━━ Data provided ━━

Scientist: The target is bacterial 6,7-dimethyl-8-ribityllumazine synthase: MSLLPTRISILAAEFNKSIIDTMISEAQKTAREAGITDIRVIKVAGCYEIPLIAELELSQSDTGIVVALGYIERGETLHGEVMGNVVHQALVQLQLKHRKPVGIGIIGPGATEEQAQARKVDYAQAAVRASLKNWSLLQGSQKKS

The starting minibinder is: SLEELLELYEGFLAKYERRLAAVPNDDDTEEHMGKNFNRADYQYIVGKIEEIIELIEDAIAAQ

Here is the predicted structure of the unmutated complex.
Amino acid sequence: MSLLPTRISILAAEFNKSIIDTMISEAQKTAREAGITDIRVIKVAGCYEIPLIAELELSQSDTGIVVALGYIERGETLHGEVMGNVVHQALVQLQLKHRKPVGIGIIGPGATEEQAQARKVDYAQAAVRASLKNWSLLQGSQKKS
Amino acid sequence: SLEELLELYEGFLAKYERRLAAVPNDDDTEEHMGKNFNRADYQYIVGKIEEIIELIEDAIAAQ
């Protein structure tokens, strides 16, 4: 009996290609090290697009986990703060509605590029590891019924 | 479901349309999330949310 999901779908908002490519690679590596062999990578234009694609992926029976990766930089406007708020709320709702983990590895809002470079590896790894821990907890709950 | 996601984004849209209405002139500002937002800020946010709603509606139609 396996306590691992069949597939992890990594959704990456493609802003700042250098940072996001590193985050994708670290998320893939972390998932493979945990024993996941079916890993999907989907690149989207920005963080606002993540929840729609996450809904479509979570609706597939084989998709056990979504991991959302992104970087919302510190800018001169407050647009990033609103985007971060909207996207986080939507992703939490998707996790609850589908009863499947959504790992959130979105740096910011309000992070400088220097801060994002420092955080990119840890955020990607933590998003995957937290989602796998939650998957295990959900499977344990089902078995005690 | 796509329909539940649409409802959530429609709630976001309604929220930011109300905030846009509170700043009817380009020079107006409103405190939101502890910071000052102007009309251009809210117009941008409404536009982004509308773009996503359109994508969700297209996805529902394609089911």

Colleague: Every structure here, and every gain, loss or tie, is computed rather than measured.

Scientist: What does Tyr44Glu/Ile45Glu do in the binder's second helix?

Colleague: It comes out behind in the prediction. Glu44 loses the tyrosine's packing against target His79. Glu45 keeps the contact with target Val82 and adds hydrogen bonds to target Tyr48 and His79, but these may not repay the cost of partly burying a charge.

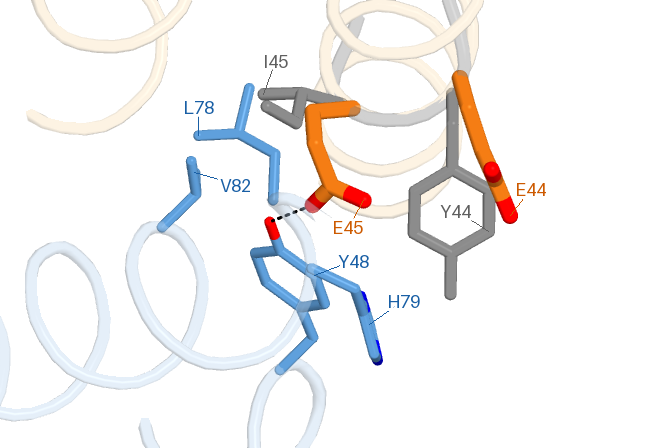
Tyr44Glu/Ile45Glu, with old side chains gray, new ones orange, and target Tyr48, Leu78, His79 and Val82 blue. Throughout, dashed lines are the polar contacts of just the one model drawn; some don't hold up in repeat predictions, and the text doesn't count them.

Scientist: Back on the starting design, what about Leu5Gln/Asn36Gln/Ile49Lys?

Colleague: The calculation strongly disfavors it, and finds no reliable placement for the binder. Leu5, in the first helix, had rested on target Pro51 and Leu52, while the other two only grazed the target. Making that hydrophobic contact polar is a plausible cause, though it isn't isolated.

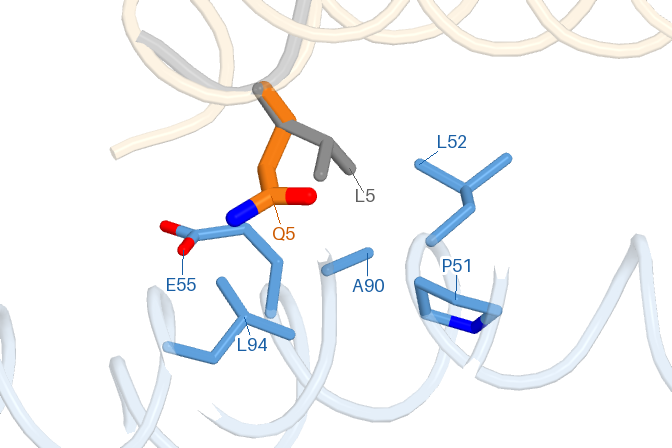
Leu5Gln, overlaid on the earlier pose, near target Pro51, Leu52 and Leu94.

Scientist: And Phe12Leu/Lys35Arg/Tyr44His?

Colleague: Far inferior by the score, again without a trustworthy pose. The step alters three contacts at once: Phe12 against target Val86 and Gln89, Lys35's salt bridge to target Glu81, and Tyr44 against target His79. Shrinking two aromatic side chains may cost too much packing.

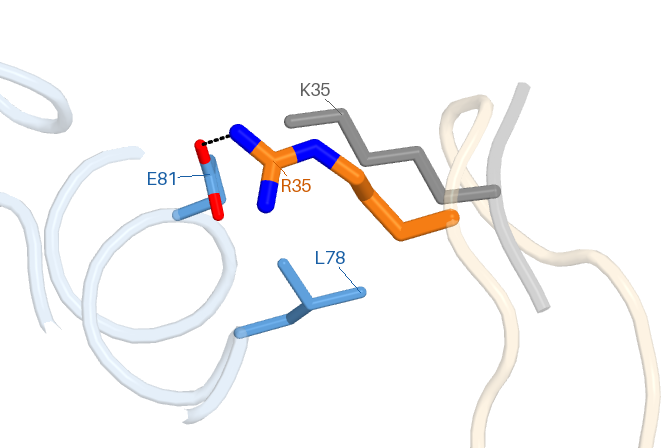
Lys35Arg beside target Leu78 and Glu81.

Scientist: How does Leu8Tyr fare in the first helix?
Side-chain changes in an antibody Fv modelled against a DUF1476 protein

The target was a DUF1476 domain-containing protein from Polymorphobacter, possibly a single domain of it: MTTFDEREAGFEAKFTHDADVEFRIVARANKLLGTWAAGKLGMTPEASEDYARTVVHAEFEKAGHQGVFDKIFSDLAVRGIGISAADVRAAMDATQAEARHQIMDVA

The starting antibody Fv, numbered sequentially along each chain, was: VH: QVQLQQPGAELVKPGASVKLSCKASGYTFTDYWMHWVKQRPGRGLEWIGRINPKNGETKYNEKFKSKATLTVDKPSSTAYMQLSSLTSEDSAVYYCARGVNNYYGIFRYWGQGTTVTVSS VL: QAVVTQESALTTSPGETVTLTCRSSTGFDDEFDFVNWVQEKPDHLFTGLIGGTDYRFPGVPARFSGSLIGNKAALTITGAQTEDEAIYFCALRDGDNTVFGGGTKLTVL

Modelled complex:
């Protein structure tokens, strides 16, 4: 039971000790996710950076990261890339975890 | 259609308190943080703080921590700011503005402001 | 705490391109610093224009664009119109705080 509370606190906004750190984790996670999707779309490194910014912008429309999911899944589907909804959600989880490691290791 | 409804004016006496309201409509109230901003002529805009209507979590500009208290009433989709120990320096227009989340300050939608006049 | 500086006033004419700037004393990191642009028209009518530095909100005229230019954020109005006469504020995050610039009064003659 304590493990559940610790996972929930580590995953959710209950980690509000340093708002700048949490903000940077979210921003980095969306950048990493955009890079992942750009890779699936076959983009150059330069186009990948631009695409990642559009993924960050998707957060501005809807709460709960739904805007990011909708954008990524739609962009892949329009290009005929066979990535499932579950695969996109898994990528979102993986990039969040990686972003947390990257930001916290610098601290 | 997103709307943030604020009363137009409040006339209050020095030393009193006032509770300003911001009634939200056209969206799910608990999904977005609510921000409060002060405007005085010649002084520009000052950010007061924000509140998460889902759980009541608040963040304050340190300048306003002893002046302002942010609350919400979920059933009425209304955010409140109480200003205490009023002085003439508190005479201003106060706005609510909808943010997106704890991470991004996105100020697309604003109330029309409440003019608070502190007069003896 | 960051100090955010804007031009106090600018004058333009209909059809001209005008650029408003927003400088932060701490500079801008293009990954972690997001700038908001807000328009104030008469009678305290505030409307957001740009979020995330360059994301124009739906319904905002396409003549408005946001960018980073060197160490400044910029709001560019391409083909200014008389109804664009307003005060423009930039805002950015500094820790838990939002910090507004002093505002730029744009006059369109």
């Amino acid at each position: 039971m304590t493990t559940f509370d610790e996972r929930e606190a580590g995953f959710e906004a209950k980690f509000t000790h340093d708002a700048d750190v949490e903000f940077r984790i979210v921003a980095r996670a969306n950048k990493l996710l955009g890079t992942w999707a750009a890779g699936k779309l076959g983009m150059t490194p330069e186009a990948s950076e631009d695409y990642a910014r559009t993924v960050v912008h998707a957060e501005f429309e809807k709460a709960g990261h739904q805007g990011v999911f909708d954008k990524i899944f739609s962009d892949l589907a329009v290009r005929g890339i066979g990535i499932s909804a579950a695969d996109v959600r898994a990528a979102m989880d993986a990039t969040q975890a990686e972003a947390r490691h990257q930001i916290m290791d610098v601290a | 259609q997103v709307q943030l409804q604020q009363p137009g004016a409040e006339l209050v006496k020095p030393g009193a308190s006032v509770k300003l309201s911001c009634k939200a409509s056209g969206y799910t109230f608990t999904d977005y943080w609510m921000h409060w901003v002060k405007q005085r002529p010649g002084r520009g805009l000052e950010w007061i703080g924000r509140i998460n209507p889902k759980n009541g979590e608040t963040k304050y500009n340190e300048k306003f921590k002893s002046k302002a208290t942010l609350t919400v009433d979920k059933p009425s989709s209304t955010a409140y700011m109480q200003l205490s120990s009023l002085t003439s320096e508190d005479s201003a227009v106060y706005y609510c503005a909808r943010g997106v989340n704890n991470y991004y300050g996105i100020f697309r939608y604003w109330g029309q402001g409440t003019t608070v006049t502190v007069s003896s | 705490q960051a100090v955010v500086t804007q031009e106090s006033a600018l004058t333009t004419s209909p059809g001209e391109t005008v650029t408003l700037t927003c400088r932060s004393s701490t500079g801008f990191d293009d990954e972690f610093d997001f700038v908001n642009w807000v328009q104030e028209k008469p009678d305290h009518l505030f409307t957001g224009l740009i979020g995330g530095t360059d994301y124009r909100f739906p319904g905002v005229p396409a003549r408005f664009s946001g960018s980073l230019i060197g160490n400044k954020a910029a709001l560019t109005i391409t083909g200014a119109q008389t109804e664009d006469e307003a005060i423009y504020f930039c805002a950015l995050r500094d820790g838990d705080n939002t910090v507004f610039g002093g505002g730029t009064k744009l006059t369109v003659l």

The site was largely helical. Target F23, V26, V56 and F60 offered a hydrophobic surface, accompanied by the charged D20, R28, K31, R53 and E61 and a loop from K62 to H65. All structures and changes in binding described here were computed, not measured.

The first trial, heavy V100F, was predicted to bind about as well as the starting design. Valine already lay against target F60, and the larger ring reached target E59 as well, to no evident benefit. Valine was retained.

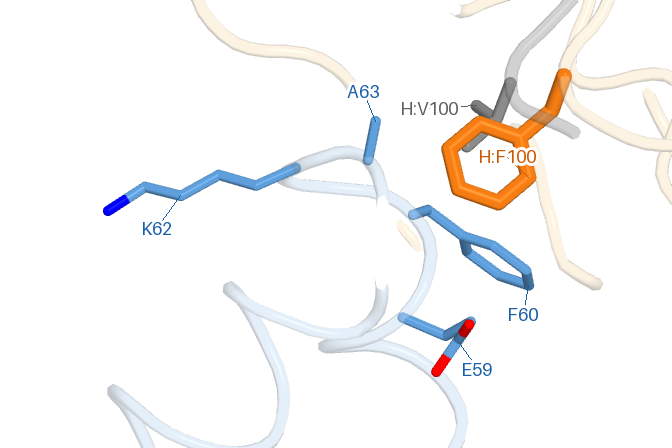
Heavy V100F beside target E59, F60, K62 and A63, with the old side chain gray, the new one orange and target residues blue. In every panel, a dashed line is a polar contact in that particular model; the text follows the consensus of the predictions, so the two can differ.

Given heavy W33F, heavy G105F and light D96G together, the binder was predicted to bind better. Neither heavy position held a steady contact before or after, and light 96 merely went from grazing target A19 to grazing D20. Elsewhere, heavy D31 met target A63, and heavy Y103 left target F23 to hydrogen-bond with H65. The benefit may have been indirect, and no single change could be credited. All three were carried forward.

━━━

- [Problem statement]: Could you transcribe exactly the entries above, but only the lines from the one with "Colleague: It comes" through the one with "Scientist: And Phe12Leu/Lys35Arg/Tyr44His?", and without pictures?

- [Answer box]:
Colleague: It comes out behind in the prediction. Glu44 loses the tyrosine's packing against target His79. Glu45 keeps the contact with target Val82 and adds hydrogen bonds to target Tyr48 and His79, but these may not repay the cost of partly burying a charge.

Tyr44Glu/Ile45Glu, with old side chains gray, new ones orange, and target Tyr48, Leu78, His79 and Val82 blue. Throughout, dashed lines are the polar contacts of just the one model drawn; some don't hold up in repeat predictions, and the text doesn't count them.

Scientist: Back on the starting design, what about Leu5Gln/Asn36Gln/Ile49Lys?

Colleague: The calculation strongly disfavors it, and finds no reliable placement for the binder. Leu5, in the first helix, had rested on target Pro51 and Leu52, while the other two only grazed the target. Making that hydrophobic contact polar is a plausible cause, though it isn't isolated.

Leu5Gln, overlaid on the earlier pose, near target Pro51, Leu52 and Leu94.

Scientist: And Phe12Leu/Lys35Arg/Tyr44His?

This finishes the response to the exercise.